-- SOURCE MATERIAL follows --

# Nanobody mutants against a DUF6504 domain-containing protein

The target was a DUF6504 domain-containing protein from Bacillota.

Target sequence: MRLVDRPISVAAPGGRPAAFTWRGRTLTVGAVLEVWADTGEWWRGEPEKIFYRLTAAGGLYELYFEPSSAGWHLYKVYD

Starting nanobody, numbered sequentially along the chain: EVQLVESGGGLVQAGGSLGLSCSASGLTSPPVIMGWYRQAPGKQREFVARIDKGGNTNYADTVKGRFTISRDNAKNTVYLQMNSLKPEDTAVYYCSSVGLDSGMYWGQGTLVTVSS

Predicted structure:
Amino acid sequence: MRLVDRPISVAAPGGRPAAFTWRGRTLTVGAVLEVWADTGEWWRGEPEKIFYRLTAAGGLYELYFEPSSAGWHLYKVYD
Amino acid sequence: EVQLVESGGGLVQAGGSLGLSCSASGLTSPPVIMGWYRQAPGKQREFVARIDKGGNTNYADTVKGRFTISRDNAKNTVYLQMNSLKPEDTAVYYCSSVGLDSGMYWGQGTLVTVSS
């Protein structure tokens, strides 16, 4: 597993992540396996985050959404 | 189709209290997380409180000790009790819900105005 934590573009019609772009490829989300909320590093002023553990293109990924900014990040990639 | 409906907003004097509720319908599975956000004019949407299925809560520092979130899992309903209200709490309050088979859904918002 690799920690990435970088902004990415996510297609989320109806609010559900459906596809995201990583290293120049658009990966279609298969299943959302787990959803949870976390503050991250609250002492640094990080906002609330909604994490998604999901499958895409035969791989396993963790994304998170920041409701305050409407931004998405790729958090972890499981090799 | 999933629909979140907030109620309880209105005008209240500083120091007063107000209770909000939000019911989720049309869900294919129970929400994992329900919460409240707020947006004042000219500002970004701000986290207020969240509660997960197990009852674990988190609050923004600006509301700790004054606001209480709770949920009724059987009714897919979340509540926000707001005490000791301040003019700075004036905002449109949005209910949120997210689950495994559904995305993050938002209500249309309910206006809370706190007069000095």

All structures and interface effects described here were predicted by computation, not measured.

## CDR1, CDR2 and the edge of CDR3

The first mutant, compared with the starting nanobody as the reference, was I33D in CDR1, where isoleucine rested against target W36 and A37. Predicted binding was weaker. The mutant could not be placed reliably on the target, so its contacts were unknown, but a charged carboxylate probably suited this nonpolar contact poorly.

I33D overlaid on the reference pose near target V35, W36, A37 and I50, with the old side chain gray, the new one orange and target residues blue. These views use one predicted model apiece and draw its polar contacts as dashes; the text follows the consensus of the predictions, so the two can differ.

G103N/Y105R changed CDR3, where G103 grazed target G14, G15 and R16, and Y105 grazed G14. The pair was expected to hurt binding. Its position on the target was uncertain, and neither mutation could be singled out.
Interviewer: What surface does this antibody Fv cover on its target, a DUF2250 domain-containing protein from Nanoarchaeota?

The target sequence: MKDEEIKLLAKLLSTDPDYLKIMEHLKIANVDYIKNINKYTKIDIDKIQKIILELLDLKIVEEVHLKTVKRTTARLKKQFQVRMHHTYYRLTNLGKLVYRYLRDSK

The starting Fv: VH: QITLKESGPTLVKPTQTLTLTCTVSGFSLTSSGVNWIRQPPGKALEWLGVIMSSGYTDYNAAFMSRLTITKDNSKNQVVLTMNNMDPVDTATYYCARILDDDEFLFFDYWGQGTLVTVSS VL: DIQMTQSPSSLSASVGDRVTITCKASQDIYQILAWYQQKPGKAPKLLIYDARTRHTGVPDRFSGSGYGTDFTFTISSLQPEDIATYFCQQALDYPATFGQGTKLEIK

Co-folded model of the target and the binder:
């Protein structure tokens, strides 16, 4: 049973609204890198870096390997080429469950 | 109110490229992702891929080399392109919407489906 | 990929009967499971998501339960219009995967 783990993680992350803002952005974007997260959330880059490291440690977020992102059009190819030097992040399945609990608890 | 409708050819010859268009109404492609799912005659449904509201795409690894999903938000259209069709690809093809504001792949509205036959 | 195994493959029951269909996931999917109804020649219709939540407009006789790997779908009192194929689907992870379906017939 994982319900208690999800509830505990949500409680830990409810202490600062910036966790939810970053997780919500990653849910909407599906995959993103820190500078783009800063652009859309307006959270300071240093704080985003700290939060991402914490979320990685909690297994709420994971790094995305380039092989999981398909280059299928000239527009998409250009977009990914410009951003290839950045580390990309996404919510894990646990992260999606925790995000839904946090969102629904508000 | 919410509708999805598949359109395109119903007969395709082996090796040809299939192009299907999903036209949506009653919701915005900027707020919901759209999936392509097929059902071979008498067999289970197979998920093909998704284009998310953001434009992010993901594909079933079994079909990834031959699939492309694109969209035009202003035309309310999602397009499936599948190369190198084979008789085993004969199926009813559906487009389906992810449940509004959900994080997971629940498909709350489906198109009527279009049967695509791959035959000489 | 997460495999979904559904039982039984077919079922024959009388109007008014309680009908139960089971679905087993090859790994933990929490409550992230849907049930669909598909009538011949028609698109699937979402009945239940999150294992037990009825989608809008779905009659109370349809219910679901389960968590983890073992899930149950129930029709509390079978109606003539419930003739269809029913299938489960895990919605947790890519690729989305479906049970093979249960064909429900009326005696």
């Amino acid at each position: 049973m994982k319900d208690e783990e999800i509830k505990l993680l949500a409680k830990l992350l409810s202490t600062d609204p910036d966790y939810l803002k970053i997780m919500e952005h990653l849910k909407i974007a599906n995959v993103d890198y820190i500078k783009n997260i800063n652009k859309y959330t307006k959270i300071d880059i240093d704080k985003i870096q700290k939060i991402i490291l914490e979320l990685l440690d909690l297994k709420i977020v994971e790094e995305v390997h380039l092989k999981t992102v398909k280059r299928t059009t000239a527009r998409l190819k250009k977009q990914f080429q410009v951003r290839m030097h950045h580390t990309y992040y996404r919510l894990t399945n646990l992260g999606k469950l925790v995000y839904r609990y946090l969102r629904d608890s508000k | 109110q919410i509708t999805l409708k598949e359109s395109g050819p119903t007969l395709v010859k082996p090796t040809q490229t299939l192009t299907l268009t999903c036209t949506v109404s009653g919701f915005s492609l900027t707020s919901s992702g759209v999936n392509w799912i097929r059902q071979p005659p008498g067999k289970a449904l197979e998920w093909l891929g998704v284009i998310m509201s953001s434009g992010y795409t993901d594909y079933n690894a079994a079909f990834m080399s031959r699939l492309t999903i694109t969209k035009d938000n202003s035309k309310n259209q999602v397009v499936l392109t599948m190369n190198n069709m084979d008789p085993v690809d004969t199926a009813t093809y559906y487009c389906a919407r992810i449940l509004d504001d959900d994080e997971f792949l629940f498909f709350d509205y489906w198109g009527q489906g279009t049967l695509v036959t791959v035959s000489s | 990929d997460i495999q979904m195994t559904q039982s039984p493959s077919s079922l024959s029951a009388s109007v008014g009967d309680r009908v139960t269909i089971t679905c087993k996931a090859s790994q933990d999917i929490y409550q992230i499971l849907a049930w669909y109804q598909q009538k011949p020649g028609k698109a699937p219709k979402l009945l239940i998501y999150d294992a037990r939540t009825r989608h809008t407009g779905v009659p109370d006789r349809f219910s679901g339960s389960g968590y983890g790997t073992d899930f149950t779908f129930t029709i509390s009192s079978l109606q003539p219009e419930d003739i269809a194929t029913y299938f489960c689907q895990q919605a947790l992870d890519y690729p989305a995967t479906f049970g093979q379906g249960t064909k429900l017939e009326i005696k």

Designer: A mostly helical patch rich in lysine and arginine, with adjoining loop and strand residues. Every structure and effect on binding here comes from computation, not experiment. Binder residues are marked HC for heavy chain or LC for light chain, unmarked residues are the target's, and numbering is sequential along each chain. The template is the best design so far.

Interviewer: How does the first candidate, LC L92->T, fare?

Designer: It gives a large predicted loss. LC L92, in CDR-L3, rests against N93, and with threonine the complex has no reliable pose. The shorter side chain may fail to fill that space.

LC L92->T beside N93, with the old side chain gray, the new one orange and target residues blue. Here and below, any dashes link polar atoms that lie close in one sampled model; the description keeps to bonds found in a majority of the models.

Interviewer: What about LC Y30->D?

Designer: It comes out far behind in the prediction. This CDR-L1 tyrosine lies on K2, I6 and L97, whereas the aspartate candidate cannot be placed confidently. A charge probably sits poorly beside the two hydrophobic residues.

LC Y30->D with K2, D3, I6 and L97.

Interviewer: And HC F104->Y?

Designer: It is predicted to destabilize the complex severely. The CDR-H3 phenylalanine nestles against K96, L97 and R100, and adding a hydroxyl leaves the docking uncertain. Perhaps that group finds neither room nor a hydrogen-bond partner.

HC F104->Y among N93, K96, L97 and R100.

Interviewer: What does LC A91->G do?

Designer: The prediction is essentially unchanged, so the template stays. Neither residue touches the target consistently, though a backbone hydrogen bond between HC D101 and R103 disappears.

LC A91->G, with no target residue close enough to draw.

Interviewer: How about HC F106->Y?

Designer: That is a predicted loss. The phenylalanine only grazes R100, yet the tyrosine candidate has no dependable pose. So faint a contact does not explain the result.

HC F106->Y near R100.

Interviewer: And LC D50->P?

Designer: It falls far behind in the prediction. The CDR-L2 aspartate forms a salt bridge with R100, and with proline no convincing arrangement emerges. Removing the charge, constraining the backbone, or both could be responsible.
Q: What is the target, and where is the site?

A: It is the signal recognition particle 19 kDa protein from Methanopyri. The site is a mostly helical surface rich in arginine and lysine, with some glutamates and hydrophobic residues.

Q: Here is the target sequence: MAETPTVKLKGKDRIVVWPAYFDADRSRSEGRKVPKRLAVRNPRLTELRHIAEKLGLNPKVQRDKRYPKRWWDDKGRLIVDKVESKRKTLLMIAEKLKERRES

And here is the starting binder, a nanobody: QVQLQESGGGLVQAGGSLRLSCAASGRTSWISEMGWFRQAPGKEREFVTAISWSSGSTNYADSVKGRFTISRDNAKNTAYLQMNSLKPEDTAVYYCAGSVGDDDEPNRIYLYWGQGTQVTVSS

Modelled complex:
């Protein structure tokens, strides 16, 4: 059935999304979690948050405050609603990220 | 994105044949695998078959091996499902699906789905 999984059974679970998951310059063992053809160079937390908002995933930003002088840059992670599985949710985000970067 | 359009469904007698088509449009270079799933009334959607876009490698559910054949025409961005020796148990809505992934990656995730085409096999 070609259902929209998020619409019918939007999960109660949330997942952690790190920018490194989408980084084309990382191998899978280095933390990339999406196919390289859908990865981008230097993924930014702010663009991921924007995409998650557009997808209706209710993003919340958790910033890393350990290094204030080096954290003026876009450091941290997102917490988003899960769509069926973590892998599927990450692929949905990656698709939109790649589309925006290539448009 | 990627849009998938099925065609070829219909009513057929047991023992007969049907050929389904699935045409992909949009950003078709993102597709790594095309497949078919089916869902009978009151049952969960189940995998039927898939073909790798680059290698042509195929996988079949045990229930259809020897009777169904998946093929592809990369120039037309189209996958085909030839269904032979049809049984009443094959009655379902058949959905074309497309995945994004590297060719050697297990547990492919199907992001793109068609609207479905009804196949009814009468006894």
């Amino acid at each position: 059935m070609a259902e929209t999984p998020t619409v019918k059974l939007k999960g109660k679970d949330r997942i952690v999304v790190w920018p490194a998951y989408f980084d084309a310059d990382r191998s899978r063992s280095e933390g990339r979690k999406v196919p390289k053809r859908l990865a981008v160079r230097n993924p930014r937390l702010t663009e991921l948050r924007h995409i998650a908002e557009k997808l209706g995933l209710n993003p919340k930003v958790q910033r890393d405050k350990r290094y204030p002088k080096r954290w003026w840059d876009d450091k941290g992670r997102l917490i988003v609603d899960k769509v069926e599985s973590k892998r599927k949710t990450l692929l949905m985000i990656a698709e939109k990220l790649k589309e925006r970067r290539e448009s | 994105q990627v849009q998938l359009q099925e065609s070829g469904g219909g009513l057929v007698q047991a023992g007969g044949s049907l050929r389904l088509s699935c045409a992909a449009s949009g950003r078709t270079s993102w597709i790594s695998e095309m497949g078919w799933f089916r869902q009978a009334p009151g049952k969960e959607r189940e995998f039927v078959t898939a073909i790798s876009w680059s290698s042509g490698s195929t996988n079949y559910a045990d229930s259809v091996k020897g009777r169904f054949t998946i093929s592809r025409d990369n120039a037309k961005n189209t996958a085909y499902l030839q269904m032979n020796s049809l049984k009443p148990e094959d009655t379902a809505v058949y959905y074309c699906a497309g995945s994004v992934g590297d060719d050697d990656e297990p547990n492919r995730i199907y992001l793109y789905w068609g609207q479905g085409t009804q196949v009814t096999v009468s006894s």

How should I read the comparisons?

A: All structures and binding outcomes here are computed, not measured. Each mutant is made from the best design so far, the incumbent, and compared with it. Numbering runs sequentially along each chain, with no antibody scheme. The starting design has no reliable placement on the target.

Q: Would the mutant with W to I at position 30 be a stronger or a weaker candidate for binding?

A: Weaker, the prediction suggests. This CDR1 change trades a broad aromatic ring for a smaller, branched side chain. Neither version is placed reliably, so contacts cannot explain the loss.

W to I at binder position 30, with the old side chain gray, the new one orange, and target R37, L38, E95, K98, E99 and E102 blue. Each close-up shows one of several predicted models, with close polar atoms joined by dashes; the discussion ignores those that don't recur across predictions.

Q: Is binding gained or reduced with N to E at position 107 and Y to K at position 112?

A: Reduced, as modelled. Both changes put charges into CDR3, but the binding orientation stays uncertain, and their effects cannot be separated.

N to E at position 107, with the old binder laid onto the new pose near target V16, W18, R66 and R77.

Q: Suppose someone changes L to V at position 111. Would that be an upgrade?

-- SOURCE MATERIAL concluded --

WORK TO BE COMPLETED: Every line of the listing that holds "Interviewer" should be found and copied.

RESULT FOR THIS EXERCISE:
Interviewer: What surface does this antibody Fv cover on its target, a DUF2250 domain-containing protein from Nanoarchaeota?
Interviewer: How does the first candidate, LC L92->T, fare?
Interviewer: What about LC Y30->D?
Interviewer: And HC F104->Y?
Interviewer: What does LC A91->G do?
Interviewer: How about HC F106->Y?
Interviewer: And LC D50->P?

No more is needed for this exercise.